I don’t know what the future of blogging is. I go back and forth between feeling that the glory days are long over to feeling that the best is yet to come.

Some think that today’s social web, while it has stifled blogging tremendously, will still end up providing some value to independent blogs in the future.

Somewhat recently Dave Winer at the tail end of I know what a blog is:

One more note, blogging is under pressure for a variety of other reasons. A lot of people started doing it thinking it would make them money. Those people have exited. Facebook is giving bloggers a tough choice. You get more engagement on Facebook. But you own your words on your blog, and you create a record. I hope that at some point we can work something out with Facebook to have the best of both worlds at all times. So blogging can prosper and people can have all the engagement that Facebook can provide. A real win-win is possible here. I‘m hopeful.

We see this happening, a bit, with the IndieWeb. People like Tantek Çelic and Jeremy Keith are tacking on features to their own sites to bring things like tweets and photos onto their own blogs.

I used to think this was the solution too. That if blogs had decentralized features like follow, like, and if “tweeting” (or microblogging) from your own site resulted in that content being shared on networks like Twitter that we’d be able to keep track of more of our own data and information while still taking advantage of the level of engagement we see on these networks. But I’m starting to think this isn’t a solution that will lead us to where we want to go.

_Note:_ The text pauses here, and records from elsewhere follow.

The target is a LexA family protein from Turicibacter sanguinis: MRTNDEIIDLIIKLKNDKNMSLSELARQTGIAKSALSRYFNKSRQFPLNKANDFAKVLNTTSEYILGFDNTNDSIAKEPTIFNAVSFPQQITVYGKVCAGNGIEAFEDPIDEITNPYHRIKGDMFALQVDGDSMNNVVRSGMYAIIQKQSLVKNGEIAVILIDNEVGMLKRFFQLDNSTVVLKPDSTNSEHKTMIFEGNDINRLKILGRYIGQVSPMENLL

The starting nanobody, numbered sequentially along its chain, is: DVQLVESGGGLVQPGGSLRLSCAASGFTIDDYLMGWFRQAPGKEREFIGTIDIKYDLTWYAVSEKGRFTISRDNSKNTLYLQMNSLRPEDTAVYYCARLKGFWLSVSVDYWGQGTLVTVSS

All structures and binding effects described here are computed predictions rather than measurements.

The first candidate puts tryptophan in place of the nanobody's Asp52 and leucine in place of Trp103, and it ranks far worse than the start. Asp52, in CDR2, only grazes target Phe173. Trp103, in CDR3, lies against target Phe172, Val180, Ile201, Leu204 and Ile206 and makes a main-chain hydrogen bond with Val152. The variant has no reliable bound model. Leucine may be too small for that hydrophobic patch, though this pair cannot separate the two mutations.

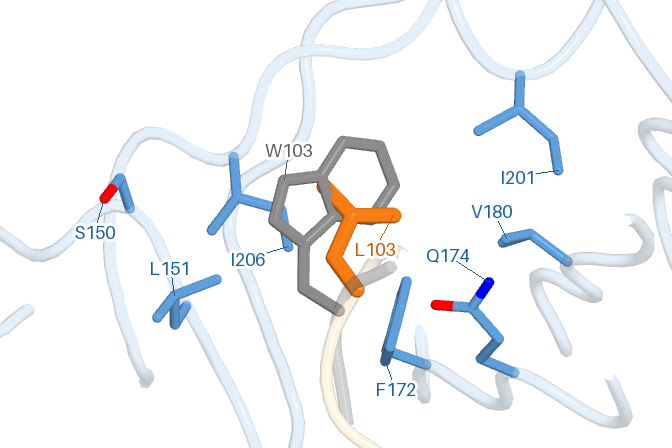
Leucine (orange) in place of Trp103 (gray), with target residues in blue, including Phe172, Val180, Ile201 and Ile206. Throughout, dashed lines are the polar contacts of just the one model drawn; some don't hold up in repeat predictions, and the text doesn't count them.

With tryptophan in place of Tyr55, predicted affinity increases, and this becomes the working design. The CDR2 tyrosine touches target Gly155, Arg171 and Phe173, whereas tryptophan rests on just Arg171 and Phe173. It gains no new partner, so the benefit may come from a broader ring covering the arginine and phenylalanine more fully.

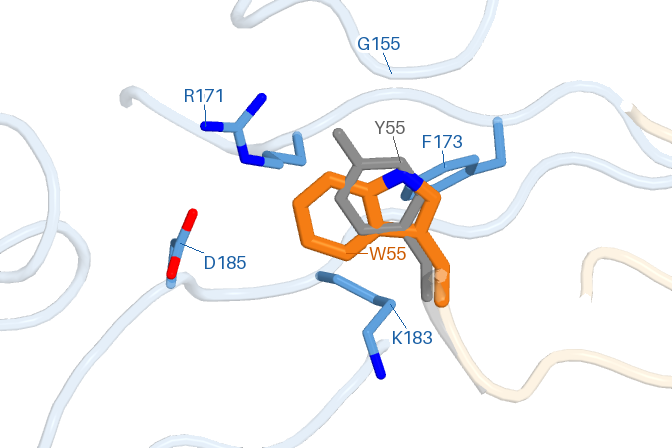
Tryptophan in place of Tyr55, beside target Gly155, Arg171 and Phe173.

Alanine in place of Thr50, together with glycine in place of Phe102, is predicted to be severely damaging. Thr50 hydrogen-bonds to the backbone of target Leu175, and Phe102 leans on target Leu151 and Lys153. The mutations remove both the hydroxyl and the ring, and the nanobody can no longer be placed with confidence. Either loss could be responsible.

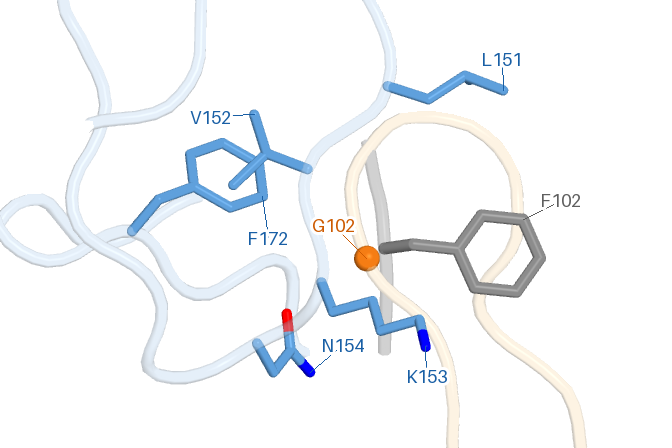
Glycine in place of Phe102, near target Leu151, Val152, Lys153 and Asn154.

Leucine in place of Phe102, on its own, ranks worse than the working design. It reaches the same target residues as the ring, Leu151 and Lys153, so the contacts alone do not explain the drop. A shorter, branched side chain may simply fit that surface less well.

Blogging became blogging because it made writing on the web approachable to just about everyone. Yes, there were geeks like myself that were willing to do just about anything to have a proper blog (I remember copy/pasting XML blocks every single time I published a new post in the late-90s). But, by-and-large, the reason why blogging “took off” was because just about anyone could have a journal or blog in a matter of minutes.

The same is true today for a Facebook profile, LinkedIn profile, Twitter account, etc. Within minutes, you can be set up and publishing.

The IndieWeb feature-set is great but which of the larger blogging platforms will go through the trouble of adding these features by default? Even if an independent developer were to create plugins for WordPress, which runs 20-something-percent of the top million sites, a novice won’t install them or even find them. They’d have to be built directly into the software and, probably even moreso, be on by default on WordPress.com.

I’m glad Winer is hopeful that we’ll see some sort of “best of both worlds” scenario but I’m simply not so sure. And as of today, I have no idea what the future of blogging is.